L'art. 1129 c.c. sancisce l'obbligatorietà assoluta della nomina dell'amministratore. Quando i condomini sono più di otto, l'assemblea deve nominare un amministratore. Se l'assemblea non provvede, la nomina è fatta dall'autorità giudiziaria, su ricorso di uno o più condomini. La norma in esame è inderogabile per la parte in cui prevede quest'obbligo. La restante parte della disposizione può costituire oggetto di diversa volontà del condominio. Si ricorda che l'amministratore dura in carica un anno, rinnovato per pari durata, e può essere revocato in ogni tempo dall'assemblea. Può altresì essere revocato dall'autorità giudiziaria, su ricorso di ciascun condomino, nei vari casi prescritti dall'art. 1129 c.c. come fattispecie di gravi irregolarità. Le casistiche evidenziate dalla norma sono solo a titolo esemplificativo e non tassativi. La nuova formulazione dell'art. 1129 c.c. prevede, tra l'altro, parecchi nuovi istituti: l'accettazione della carica, il passaggio di consegne; il rilascio della polizza di assicurazione, ove richiesta dall'assemblea. Sancisce diverse attribuzioni che vanno ad aggiungersi a quelle indicate dall'art. 1130 c.c.; come accennato, prevede particolari casi, non esaustivi, di gravi irregolarità che possono comportare la revoca del mandato sia assembleare, sia in sede giudiziale.

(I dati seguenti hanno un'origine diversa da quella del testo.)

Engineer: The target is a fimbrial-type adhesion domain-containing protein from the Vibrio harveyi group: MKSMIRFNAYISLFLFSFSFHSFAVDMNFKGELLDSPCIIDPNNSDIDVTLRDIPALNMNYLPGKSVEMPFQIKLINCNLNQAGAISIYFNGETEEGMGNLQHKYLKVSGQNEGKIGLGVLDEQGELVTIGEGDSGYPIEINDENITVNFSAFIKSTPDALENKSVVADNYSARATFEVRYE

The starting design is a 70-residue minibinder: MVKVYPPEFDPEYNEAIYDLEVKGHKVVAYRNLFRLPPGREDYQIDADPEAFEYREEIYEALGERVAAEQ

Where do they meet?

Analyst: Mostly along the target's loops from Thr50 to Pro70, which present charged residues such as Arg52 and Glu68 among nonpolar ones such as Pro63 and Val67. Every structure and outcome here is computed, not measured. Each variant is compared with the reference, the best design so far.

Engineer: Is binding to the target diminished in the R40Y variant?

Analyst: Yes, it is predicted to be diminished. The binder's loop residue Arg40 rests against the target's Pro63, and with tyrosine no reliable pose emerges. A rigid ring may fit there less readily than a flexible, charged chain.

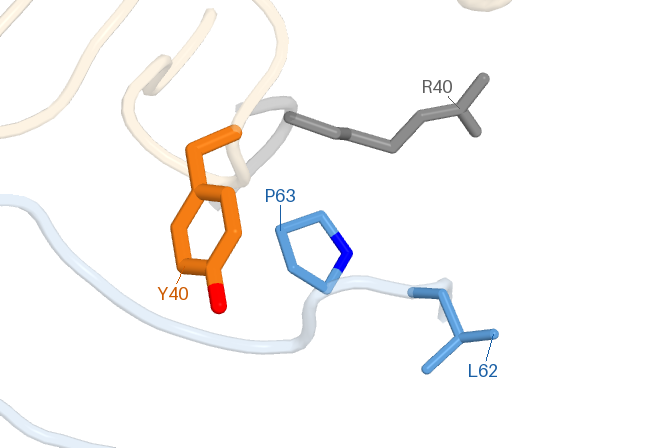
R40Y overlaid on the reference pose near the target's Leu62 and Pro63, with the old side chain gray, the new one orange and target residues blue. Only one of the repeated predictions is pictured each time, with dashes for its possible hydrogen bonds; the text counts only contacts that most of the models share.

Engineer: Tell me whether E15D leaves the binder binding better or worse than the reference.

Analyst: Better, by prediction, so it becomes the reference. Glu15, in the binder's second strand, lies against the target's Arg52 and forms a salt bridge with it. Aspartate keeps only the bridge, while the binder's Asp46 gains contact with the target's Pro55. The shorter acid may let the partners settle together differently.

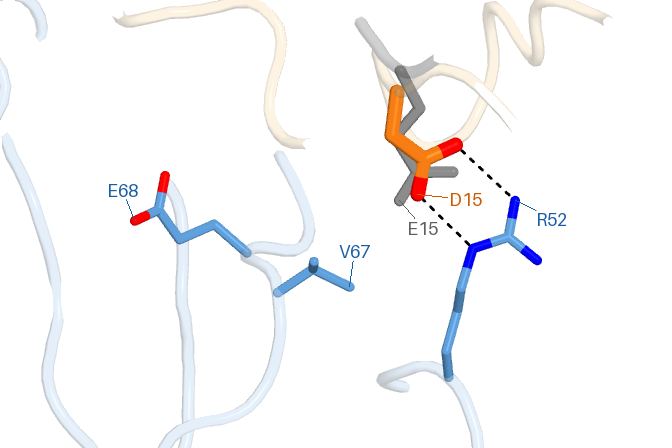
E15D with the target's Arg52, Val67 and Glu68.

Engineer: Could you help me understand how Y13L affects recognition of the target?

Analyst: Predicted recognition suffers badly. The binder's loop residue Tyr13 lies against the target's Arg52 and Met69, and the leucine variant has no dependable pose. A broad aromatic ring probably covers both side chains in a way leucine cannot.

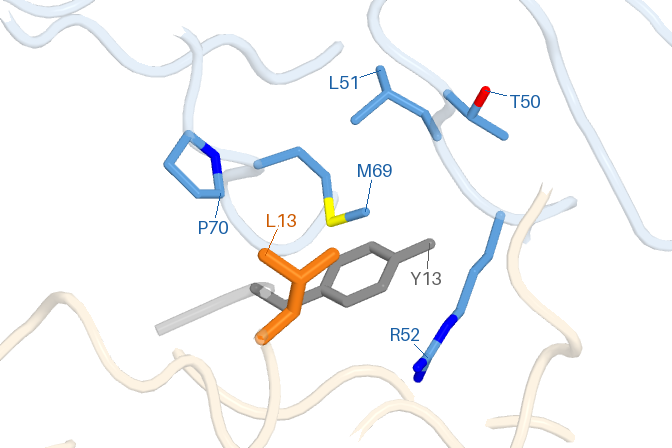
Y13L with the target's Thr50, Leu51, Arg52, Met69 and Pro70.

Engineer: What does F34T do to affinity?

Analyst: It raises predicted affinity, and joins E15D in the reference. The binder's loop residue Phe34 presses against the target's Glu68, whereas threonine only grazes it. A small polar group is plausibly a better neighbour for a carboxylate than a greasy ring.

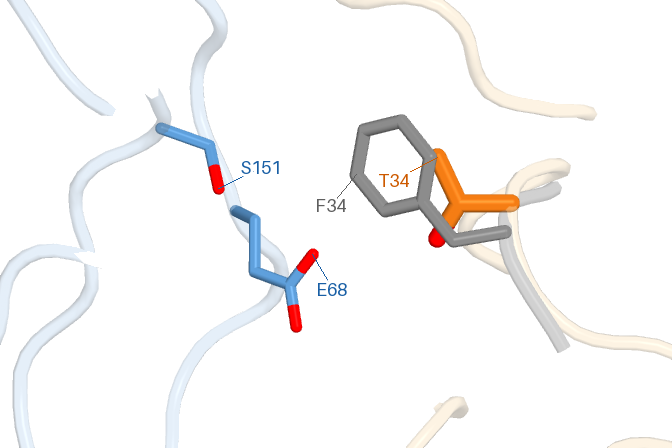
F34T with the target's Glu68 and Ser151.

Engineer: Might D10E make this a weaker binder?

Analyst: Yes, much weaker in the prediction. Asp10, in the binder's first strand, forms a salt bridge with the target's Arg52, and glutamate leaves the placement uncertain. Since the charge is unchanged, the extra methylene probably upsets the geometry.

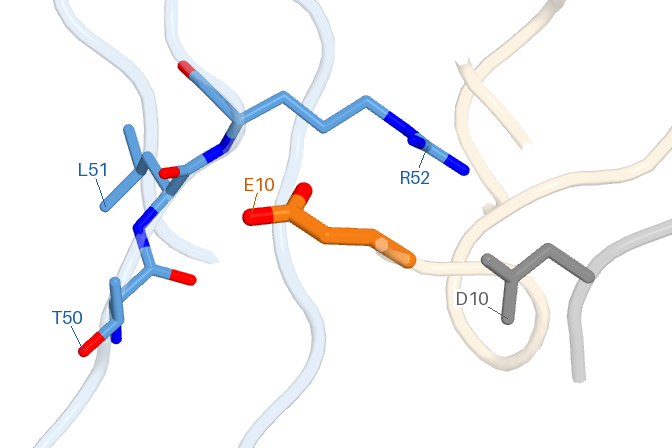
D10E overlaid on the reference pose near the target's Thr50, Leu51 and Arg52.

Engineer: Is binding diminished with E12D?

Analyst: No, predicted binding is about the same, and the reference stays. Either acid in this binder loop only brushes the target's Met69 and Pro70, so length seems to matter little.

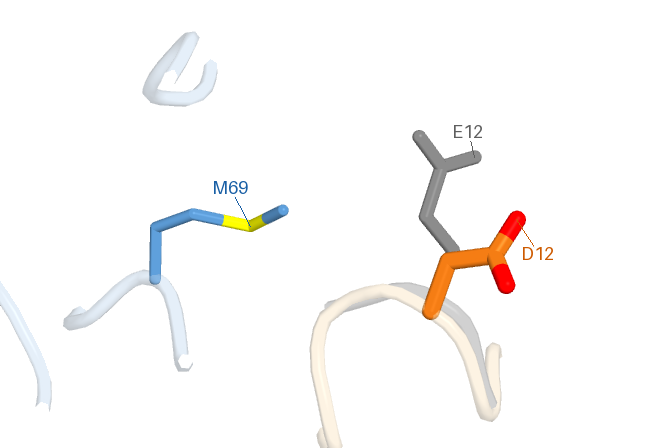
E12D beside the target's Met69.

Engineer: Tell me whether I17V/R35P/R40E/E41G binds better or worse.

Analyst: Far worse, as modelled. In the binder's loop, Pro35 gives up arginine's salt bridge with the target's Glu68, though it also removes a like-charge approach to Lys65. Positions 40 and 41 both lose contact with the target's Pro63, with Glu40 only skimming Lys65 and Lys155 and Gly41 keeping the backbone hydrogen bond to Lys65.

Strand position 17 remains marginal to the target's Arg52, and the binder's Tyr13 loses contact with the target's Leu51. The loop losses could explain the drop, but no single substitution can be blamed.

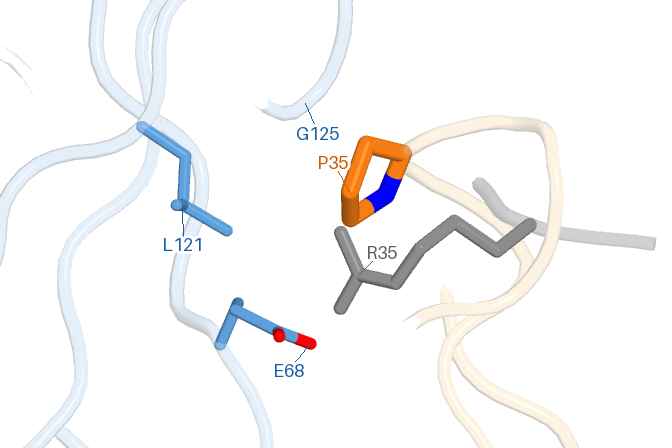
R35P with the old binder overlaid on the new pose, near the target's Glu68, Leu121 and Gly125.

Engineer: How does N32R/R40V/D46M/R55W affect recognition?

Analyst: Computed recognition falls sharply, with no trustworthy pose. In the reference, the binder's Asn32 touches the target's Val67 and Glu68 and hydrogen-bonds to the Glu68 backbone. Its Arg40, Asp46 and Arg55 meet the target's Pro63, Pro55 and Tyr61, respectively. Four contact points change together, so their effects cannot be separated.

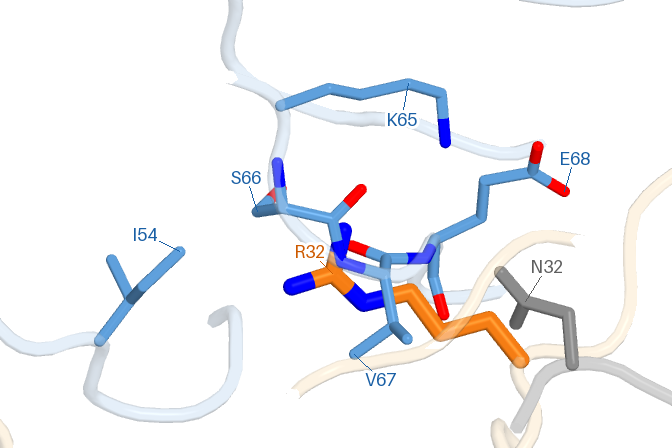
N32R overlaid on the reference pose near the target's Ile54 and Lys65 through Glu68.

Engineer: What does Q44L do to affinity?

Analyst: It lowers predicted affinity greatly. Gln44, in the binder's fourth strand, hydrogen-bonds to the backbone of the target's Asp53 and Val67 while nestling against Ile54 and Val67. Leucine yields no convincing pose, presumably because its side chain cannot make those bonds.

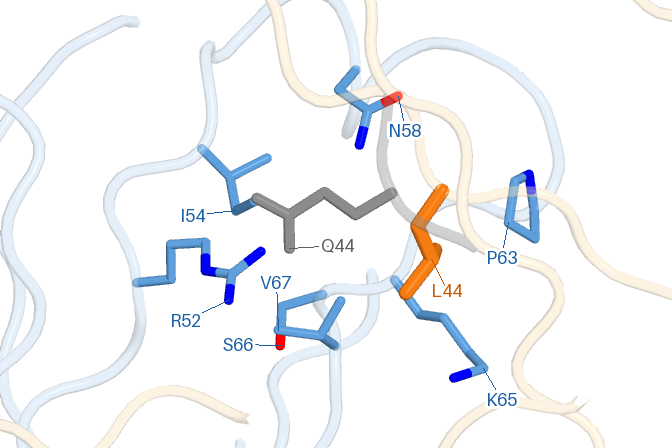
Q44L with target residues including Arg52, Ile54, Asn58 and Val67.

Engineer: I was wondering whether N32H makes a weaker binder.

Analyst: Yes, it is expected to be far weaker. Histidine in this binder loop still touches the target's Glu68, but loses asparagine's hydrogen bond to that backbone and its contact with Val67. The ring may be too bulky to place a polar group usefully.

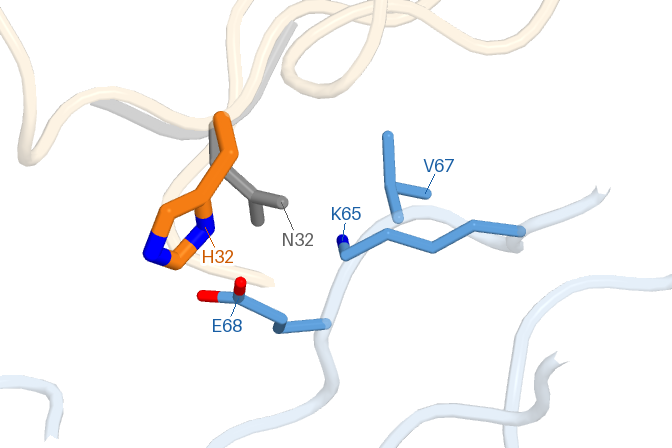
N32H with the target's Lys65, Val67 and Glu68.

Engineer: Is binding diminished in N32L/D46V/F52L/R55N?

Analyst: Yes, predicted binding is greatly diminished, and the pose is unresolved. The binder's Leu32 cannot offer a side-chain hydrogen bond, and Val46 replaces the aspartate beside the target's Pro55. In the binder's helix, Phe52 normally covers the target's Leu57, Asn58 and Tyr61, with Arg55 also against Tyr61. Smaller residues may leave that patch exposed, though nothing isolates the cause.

L'art. 1131 c.c. è norma inderogabile per quanto attiene ai poteri di rappresentanza dell'amministratore: nei limiti delle attribuzioni stabilite dall'art. 1130 c.c. o dei maggiori poteri conferitigli dal regolamento di condominio o di assemblea, l'amministratore ha la rappresentanza dei partecipanti e può agire in giudizio sia contro i condomini sia contro i terzi. Può essere convenuto in giudizio per qualunque azione concernente le parti comuni dell'edificio; a lui sono notificati i provvedimenti dell'autorità amministrativa che si riferisce allo stesso oggetto. Poiché in ambito sostanziale le attribuzioni dell'amministratore sono state notevolmente ampliate dai nuovi artt. 1129 e 1130 c.c., anche la legittimazione processuale ha di conseguenza subito la medesima estensione. Si ricorda che il recente intervento della Suprema Corte a Sezioni Unite del 6 agosto 2010 n. 18332 richiede che l'amministratore convenuto in giudizio sia munito dell'autorizzazione dell'assemblea, limitando quindi la legittimazione passiva negli stessi termini di quella attiva. L'eventuale successiva autorizzazione va a ratificare l'operato del mandatario ai fini processuali (Cassazione a Sezioni Unite del 6 agosto 2010 n. 18332)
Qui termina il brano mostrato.